The first Crazylibellule to make me say, "This is delicious."

Tuesday, February 12, 2008

L'Artisan Parfumeur - Dzongkha

Inspired conflicting feelings in my friend O. and I. Frightening and unsettling on the paper strip, I could not decipher any of the notes in this feral, unearthly scent. Freshly sprayed, it's vile. Baffling. Like having your eyes clawed out. It's not perfume, it's magick (yes, spelled the Genesis P-Orridge way), blood and spew, black-headed pins stuck through wax poppets. I simply was aghast at first, I had never smelled anything remotely resembling Dzongkha before. O. was equally flabbergasted - "You smell like Off!, like mosquito repellent, like DEET. It has a bite." But yet I was curious to see how this perfume would develop on my skin. It's certainly unusual - O. asked me what I want my ideal perfume to do, and I said, "Provoke, unsettle." This perfume does everything and more - it repels. It makes me want to throttle someone. When my mother smelled it she fairly screeched, "You smell like a Chinese medicine stall," and my dad pushed my hand away from his nose when I held it up for a sniff. However, I can't stop smelling my wrist - the monstrous fanged creature spitting out venom has softened (just barely) to a musty, medicinal, dry, definitely unsweet scent of cardamom, leather, church incense, damp soil, smoky tea and roots, and the most uncloying, un-icinglike vanilla.
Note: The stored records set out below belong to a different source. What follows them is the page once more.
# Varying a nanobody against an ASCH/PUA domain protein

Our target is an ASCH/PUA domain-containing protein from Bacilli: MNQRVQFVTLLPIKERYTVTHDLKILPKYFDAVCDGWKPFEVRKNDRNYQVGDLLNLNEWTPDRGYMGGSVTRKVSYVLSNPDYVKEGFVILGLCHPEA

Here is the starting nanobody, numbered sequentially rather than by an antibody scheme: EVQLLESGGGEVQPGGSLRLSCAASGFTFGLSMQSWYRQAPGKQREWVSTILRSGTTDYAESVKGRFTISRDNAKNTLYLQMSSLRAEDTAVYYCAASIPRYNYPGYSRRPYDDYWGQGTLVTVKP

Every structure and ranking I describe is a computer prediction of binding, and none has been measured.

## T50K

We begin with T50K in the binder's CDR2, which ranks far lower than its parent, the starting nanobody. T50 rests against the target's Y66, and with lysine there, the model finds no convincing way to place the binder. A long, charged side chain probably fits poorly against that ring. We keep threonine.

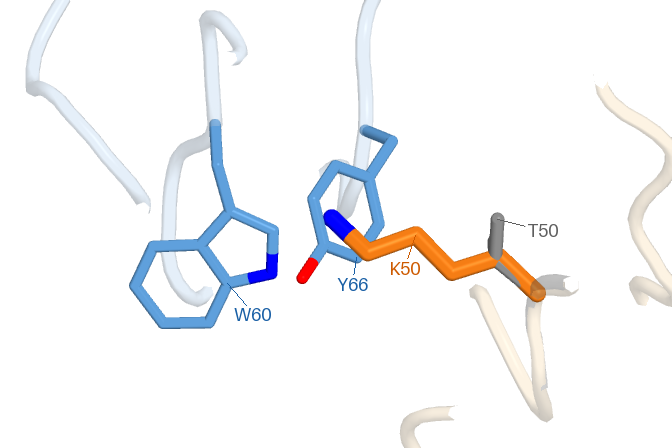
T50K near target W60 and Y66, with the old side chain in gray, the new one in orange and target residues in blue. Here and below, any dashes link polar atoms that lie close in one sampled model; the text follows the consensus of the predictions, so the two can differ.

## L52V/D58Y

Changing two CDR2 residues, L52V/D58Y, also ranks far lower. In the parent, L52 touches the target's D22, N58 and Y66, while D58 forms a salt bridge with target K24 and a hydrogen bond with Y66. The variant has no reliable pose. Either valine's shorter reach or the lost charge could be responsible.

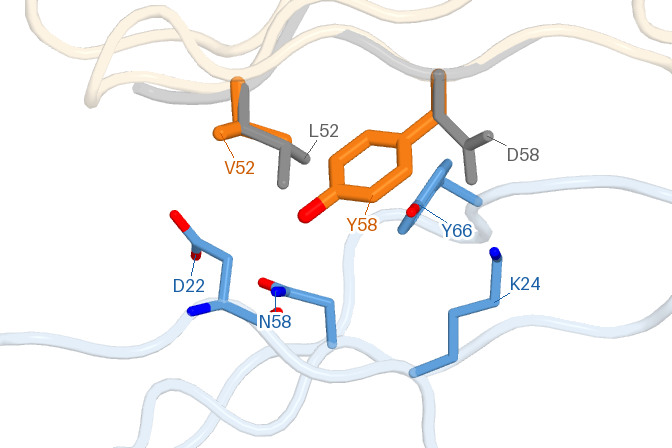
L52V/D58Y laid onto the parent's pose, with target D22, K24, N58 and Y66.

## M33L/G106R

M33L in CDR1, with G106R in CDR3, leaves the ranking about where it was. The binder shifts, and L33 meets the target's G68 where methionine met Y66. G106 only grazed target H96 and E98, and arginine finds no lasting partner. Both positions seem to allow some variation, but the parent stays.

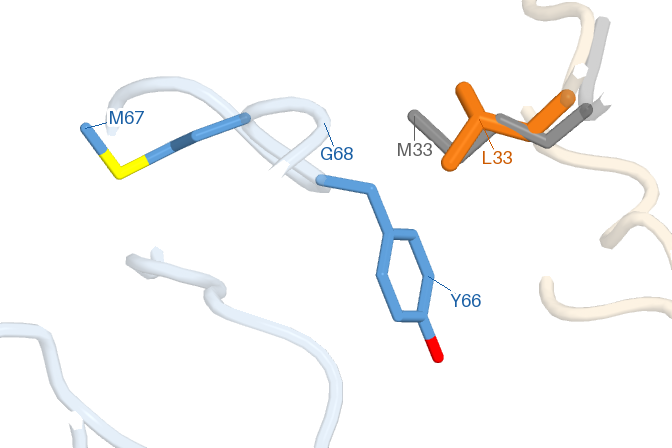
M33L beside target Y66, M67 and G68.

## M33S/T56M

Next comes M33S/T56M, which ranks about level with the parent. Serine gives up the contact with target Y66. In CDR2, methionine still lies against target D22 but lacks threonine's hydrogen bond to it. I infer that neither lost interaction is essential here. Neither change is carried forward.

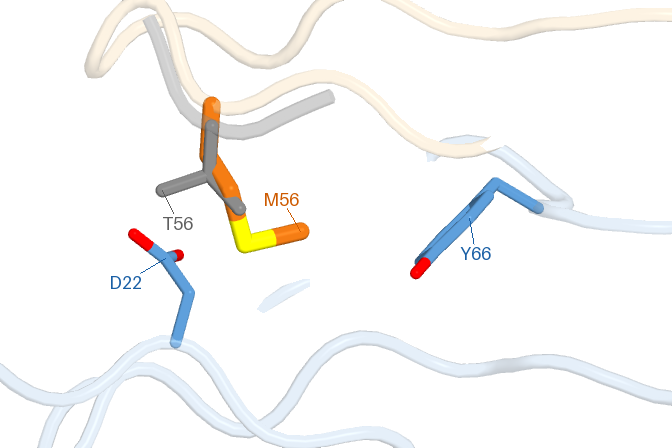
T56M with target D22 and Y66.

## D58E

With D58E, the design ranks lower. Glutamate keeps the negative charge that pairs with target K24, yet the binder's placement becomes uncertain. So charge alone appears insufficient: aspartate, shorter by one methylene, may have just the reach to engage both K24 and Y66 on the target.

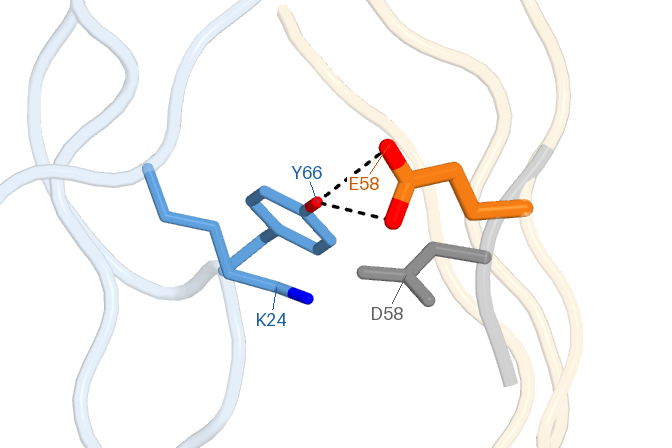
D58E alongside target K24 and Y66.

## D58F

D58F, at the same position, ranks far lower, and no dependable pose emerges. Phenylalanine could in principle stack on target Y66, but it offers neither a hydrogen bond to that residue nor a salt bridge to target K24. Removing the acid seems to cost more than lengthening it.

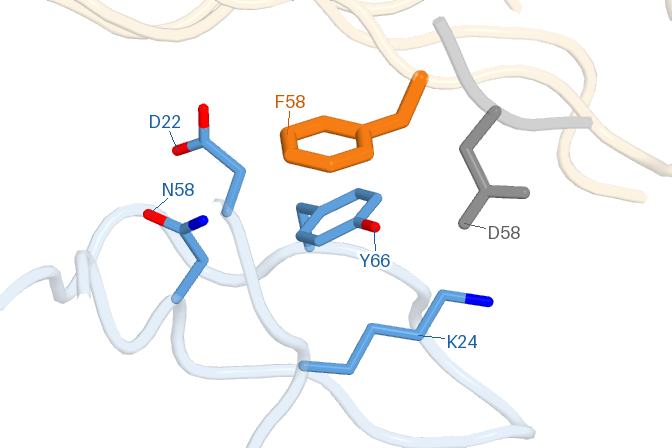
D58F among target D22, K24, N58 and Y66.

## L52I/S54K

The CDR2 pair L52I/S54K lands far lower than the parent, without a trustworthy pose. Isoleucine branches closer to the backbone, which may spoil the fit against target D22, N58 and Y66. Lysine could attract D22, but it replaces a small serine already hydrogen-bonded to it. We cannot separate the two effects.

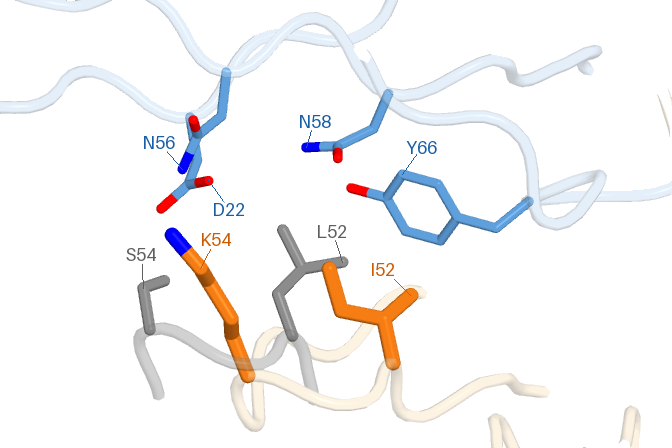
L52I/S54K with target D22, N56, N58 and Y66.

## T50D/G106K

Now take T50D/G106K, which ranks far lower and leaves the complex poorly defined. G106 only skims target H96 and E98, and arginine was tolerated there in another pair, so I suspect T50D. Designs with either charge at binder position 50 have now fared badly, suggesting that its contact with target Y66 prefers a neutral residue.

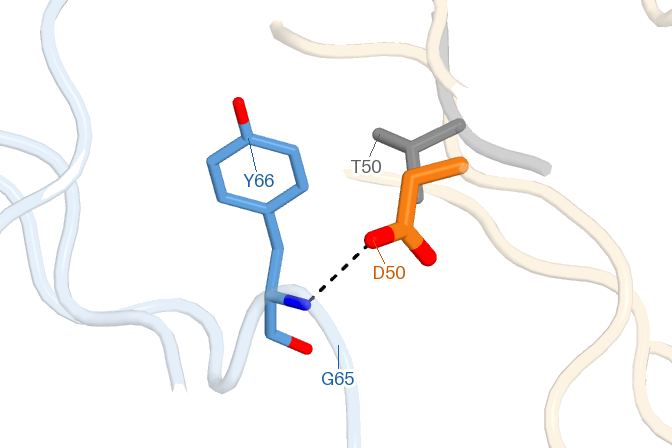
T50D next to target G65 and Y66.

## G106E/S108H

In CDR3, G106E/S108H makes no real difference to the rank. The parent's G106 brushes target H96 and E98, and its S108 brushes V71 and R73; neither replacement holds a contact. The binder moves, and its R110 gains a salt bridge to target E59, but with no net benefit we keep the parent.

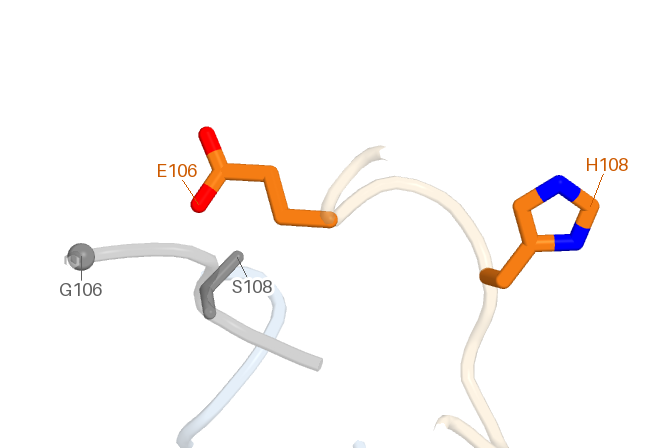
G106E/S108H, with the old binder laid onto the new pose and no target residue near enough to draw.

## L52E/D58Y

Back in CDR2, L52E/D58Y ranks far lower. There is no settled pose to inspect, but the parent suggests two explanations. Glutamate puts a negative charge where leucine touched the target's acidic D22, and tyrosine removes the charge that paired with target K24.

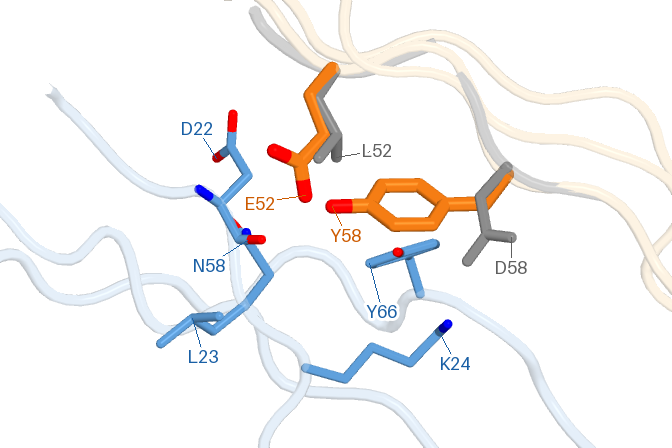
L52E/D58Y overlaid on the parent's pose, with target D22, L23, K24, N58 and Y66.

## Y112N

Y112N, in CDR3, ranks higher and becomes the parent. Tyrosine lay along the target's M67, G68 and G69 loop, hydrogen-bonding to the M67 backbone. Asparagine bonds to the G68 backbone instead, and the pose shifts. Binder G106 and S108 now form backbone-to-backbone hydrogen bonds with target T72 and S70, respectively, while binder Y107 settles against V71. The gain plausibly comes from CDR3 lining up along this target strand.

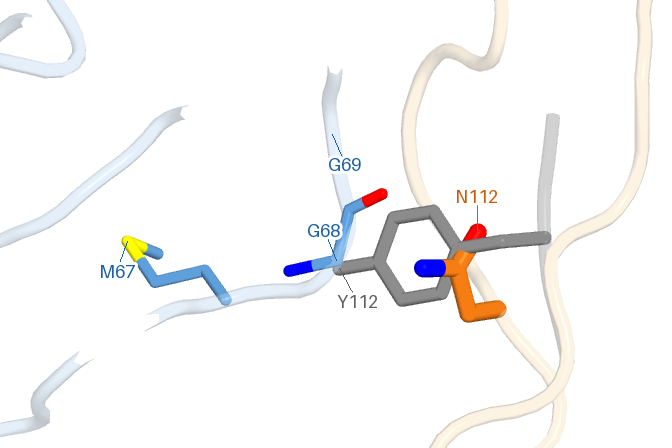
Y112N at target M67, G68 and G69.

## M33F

The more I learn about scent the more deadened department store fragrances appear to me. I hate the cliched, pink blossoms/pink grapefruit/pink sugar/iced lychee/blackberry martini simple-syrups tossed out daily - I hate the simpering virgins (did I steal that phrase from someone?) or the paradoxically passionless femmes fatales in the ads. I've become to resent perfume being used as a mask, when really it should be a mirror to every aspect of our personalities, no matter how angry, silly, quiet, peculiar, or even rancorous. That's why I admire Dzongkha and its creator Bertrand Duchaufour - beautiful and brave artists like him are really expanding the world of scent, not for the fantasy sleek-limbed models in fairytale gardens or on Seychelles beaches, but for real, imperfect, unglamorous, unsexy people who laugh and cry too much.

Tuesday, February 5, 2008

Yves Saint Laurent - Elle

Says boy-of-the-household, "All the stuff at Macy's smells the same." He gave it a 4/10. I am very sad because this does fall into the category of "Gang Raped at a Macy's" - a profusion of anonymous pink notes, cheap lip gloss, and simple-syrup fruit cocktail.

Monday, February 4, 2008

Crazylibellule and the Poppies: 122 (L'Olfactive)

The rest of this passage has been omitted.